Que los mismos hubieran brotado en el marco de la actuación de una institución del Estado sólo podía aumentar su gravedad y, por ello, estimular el celo del instructor, nunca su capacidad de comprensión, y menos una pasividad cómplice.

Precisamente esa actitud de la juez, supuestamente desestabilizadora de no se sabe -o quizá ya sí- qué inconfesables equilibrios, tiene en este punto, aparte de su extraordinario valor práctico, una notable carga simbólica.
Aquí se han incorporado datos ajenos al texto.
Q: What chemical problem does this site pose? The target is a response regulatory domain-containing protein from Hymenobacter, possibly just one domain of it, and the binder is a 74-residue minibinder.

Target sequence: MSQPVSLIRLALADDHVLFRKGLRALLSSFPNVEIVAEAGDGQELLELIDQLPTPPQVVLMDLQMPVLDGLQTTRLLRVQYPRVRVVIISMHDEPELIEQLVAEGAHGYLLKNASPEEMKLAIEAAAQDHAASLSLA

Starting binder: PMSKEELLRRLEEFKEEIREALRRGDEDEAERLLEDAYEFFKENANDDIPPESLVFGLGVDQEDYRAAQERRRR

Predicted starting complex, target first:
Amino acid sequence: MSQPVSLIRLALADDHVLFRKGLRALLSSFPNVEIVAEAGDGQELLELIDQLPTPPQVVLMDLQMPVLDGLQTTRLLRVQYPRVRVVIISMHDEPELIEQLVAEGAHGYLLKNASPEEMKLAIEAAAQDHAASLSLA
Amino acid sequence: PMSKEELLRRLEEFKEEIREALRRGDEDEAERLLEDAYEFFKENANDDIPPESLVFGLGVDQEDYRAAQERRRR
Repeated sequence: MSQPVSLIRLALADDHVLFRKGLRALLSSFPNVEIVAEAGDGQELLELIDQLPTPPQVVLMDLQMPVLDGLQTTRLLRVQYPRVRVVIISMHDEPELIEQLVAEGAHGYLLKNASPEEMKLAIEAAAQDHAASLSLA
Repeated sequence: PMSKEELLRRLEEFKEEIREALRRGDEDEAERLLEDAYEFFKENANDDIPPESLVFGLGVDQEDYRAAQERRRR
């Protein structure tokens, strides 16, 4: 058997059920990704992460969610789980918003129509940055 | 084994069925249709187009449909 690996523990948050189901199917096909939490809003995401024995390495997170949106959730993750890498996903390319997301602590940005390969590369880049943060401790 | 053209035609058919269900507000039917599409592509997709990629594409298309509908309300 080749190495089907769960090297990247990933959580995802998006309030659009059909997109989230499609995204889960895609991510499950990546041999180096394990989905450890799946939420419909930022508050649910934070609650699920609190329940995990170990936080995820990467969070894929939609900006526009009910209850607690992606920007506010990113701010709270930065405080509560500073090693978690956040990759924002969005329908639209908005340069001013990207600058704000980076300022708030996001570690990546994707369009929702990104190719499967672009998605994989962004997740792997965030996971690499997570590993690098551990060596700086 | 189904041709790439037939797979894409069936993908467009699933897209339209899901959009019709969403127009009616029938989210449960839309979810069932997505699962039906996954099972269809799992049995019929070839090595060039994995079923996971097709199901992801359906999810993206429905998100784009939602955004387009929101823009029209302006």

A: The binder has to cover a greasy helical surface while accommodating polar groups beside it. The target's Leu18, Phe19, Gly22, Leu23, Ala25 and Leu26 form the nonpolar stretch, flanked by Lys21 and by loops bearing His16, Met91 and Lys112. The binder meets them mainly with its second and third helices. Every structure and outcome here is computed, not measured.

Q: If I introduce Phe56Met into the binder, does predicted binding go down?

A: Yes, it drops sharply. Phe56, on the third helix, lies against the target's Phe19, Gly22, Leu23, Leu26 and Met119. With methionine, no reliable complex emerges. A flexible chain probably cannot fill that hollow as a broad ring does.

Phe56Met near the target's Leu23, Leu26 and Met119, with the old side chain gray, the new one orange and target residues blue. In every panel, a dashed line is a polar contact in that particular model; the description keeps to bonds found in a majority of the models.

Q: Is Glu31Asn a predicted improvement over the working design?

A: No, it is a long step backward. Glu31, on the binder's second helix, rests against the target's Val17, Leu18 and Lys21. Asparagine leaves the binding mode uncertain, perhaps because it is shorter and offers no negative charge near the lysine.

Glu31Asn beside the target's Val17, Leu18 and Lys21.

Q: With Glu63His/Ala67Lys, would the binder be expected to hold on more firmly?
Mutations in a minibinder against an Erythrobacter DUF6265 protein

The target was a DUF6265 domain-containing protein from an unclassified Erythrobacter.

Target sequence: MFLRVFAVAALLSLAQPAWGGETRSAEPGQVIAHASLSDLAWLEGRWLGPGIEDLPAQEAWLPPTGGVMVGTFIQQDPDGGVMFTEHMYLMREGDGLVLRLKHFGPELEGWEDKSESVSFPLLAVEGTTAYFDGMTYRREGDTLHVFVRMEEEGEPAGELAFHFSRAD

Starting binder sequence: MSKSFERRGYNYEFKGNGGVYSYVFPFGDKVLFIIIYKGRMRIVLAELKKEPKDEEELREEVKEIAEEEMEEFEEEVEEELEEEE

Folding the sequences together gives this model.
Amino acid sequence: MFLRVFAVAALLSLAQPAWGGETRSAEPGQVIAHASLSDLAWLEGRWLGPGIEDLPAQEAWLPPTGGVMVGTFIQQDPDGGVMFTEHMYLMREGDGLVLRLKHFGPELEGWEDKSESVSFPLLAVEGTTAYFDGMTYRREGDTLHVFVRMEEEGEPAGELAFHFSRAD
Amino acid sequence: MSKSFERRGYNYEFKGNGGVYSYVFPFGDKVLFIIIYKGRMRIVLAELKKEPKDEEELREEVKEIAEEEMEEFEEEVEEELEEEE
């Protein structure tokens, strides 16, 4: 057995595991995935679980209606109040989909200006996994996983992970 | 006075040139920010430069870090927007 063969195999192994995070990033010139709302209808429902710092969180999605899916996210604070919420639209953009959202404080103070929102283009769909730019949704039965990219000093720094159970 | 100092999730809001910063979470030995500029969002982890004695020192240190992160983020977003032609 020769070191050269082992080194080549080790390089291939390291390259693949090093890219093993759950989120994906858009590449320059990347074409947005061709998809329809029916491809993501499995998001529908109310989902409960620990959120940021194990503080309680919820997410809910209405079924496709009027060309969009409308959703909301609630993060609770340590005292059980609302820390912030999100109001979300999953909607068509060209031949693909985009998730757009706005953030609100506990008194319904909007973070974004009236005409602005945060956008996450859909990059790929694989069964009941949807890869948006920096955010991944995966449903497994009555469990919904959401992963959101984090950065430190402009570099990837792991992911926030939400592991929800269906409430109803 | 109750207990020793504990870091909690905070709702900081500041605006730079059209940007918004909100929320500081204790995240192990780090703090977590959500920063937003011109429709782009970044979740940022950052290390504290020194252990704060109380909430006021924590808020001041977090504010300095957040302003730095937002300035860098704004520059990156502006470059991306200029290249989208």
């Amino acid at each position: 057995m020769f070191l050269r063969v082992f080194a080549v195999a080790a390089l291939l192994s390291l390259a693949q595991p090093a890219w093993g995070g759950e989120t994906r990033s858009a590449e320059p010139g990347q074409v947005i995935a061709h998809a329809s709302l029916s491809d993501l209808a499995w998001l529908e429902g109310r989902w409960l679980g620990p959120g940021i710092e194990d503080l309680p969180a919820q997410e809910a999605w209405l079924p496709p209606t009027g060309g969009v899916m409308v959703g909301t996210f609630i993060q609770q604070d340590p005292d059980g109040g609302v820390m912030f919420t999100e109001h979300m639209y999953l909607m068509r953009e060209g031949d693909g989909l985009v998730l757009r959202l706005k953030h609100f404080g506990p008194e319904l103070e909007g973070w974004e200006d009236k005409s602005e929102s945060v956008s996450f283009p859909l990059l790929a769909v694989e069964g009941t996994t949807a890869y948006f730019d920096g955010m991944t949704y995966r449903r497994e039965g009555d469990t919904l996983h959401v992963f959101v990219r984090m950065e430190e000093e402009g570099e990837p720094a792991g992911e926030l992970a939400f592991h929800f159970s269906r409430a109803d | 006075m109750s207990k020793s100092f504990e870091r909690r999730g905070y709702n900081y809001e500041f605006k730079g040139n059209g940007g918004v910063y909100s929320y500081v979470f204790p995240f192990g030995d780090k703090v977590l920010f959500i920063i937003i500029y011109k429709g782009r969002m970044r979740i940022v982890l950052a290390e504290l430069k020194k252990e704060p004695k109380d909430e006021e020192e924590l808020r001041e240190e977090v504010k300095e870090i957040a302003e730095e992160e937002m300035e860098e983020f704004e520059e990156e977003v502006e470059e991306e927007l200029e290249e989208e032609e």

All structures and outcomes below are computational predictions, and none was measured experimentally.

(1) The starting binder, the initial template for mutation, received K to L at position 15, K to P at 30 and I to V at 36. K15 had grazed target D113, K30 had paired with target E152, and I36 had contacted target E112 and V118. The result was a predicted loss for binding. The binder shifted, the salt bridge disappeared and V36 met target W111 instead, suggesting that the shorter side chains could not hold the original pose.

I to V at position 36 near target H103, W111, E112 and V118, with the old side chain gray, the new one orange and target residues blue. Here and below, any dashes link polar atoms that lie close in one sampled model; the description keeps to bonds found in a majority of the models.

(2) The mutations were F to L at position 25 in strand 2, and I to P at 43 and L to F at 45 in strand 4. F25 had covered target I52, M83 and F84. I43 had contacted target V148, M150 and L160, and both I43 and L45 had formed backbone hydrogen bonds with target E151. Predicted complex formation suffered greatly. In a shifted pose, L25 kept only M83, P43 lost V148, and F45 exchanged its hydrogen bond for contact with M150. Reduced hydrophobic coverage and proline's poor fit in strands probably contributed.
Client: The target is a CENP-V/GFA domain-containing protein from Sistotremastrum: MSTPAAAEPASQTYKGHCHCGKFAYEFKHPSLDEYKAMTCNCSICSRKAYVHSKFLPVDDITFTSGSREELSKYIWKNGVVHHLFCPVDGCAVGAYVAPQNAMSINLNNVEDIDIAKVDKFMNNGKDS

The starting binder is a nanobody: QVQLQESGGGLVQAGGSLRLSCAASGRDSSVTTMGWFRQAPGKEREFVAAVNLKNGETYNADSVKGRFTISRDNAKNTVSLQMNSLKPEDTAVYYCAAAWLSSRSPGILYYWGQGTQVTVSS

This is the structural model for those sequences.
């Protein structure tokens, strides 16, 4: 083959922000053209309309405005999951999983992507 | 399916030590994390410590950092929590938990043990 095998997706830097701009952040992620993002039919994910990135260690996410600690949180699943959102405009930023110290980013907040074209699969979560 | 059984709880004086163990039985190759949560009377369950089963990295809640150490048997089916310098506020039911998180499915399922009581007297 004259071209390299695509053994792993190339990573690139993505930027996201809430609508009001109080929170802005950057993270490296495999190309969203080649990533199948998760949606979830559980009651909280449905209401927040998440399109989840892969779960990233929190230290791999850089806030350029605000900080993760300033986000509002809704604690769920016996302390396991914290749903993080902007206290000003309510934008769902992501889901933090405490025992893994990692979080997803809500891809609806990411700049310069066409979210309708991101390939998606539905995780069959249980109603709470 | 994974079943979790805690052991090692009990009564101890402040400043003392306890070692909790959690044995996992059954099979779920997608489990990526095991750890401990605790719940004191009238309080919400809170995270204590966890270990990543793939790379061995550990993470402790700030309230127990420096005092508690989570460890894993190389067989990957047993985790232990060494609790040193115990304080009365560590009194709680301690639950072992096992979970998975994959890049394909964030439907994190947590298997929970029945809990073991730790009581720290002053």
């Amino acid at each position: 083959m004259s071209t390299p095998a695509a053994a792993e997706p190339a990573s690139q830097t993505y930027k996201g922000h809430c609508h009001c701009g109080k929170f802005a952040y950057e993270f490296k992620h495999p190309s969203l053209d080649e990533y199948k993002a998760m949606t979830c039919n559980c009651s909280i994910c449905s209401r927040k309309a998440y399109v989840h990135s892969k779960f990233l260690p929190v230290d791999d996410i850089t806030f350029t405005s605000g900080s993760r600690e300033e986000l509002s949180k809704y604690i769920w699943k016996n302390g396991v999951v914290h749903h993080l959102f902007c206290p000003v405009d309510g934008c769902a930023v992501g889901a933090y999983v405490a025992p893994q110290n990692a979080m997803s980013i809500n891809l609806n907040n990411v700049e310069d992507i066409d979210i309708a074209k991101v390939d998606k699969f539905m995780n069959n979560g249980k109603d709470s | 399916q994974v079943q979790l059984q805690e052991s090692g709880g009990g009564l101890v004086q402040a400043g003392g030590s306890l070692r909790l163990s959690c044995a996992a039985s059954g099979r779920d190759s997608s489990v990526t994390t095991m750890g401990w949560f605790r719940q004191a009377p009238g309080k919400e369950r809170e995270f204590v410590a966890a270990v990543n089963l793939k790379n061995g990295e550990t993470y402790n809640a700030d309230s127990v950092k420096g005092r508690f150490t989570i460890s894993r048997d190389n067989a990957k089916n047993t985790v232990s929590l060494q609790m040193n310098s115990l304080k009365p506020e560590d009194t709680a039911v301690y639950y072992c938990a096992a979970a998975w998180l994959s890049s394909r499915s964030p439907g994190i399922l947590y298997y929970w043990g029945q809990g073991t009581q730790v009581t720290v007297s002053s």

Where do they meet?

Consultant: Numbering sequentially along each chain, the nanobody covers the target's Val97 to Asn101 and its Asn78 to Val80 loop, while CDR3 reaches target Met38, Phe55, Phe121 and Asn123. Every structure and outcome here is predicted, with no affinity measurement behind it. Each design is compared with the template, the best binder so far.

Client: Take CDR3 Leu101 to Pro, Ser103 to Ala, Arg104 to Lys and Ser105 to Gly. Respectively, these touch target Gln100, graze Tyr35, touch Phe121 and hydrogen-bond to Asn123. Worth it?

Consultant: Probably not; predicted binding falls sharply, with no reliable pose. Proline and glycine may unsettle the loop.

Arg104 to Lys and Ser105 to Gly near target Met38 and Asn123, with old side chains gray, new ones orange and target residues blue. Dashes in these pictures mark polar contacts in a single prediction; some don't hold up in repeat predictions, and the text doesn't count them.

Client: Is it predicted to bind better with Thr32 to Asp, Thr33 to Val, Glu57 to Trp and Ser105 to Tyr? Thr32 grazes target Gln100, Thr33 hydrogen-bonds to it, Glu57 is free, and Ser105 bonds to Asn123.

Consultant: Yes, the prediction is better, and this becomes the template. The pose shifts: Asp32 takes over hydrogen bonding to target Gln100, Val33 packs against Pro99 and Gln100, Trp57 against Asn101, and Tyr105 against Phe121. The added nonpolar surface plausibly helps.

Al extremo de que podría decirse que ella sola -sin siquiera el apoyo del Consejo- encarnó allí y entonces, frente a la mayoría, frente a un poder legítimo pero ilegítimamente ejercido en este caso, toda la legitimidad del Estado democrático.

La ley como referencia

Es aquí precisamente donde radica el sentido profundo de la exigencia, connatural al Estado de derecho, de que el poder en sentido fuerte, el más próximo en su origen a la soberanía popular, tenga que ser vigilado desde un ámbito también intraestatal, pero independiente, con la ley como único punto de referencia.

Es quizá una paradoja de la democracia que concentra la que probablemente es su máxima virtud: haber institucionalizado determinados mecanismos que expresan una sana desconfianza hacia el poder en todas sus formas de expresión y en todos los momentos de su ejercicio.

Perfecto Andrés Ibáñez es magistrado.